**Exercise prompt**
What lines in the records below include the word "domain"? Return each one.

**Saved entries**
————
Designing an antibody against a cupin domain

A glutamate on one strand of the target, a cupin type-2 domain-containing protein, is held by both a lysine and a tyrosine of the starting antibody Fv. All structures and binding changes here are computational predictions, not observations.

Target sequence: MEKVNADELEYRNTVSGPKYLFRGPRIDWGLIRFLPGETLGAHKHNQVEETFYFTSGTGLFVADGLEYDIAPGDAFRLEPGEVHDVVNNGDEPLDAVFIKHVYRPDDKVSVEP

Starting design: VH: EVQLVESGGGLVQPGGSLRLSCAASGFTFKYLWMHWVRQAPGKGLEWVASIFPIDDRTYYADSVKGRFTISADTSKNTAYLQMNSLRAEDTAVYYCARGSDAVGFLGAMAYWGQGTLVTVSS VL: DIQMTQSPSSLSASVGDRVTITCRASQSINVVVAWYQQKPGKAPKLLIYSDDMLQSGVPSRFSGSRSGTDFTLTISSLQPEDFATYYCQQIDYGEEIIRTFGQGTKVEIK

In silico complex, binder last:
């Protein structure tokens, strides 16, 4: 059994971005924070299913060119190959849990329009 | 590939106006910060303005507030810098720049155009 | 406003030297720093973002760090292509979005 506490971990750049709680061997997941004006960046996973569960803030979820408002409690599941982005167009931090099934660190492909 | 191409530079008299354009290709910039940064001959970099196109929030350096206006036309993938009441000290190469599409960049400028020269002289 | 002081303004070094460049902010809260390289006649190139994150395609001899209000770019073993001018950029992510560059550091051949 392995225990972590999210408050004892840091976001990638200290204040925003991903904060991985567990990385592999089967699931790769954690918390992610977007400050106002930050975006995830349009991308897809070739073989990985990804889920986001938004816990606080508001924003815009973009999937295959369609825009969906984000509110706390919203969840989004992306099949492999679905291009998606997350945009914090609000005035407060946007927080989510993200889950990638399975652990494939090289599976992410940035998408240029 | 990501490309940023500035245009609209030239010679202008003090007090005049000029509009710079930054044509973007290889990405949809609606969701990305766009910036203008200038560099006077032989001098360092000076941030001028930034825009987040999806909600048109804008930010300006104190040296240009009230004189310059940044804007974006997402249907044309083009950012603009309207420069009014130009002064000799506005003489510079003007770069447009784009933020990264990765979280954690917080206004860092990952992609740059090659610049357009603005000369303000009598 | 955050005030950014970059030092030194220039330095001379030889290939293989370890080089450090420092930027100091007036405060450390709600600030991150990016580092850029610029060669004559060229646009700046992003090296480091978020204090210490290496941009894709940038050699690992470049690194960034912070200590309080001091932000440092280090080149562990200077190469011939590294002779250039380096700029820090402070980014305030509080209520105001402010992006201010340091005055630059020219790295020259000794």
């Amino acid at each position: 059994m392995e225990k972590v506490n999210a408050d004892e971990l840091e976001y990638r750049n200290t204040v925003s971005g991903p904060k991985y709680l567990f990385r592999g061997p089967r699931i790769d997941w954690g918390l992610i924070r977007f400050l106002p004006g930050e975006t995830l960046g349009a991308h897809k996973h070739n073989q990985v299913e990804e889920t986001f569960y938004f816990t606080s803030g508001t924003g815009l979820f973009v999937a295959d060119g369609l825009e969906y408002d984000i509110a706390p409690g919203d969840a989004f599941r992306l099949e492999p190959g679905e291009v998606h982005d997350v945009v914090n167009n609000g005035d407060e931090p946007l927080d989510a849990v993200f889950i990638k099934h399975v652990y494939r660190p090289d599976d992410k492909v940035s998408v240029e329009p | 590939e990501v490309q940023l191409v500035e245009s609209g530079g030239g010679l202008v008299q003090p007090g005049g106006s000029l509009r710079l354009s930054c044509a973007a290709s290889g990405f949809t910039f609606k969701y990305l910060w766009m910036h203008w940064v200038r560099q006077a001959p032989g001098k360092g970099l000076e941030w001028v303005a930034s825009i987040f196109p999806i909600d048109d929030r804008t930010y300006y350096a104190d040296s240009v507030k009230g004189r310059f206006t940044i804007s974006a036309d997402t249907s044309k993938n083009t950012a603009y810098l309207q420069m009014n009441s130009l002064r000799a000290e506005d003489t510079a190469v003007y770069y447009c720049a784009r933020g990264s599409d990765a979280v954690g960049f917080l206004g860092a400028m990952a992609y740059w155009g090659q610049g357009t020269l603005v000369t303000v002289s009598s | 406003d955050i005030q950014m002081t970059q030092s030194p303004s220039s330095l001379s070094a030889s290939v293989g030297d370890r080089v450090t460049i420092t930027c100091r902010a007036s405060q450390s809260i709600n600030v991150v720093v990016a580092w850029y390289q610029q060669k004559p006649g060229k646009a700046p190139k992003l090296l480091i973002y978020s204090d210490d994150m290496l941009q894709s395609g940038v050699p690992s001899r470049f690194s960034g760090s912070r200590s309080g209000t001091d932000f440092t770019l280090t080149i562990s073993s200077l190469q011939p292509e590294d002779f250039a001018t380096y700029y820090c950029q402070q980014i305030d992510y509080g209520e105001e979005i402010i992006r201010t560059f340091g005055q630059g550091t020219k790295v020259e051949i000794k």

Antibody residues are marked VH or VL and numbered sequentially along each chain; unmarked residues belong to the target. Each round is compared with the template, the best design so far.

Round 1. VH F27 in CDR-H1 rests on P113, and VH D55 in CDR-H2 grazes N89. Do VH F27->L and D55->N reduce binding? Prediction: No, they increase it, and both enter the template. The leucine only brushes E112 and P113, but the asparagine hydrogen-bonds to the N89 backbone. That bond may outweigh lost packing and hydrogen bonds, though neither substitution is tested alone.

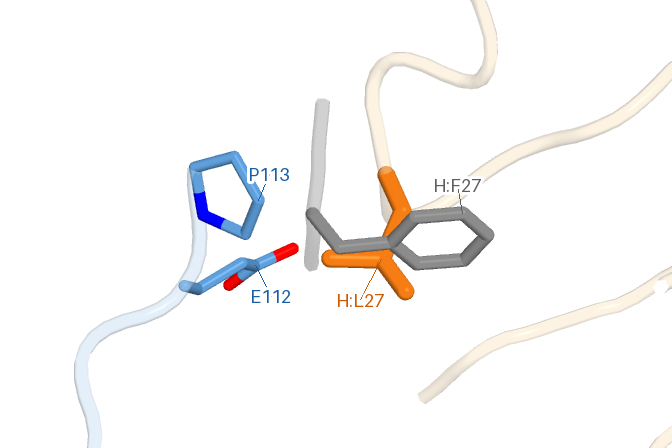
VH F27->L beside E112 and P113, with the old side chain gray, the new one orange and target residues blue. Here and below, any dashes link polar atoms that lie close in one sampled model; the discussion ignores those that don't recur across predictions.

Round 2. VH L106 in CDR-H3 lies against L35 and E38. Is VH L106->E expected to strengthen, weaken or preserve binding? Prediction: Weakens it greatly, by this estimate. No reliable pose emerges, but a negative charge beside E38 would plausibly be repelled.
————
**Response to the exercise**
Designing an antibody against a cupin domain
A glutamate on one strand of the target, a cupin type-2 domain-containing protein, is held by both a lysine and a tyrosine of the starting antibody Fv. All structures and binding changes here are computational predictions, not observations.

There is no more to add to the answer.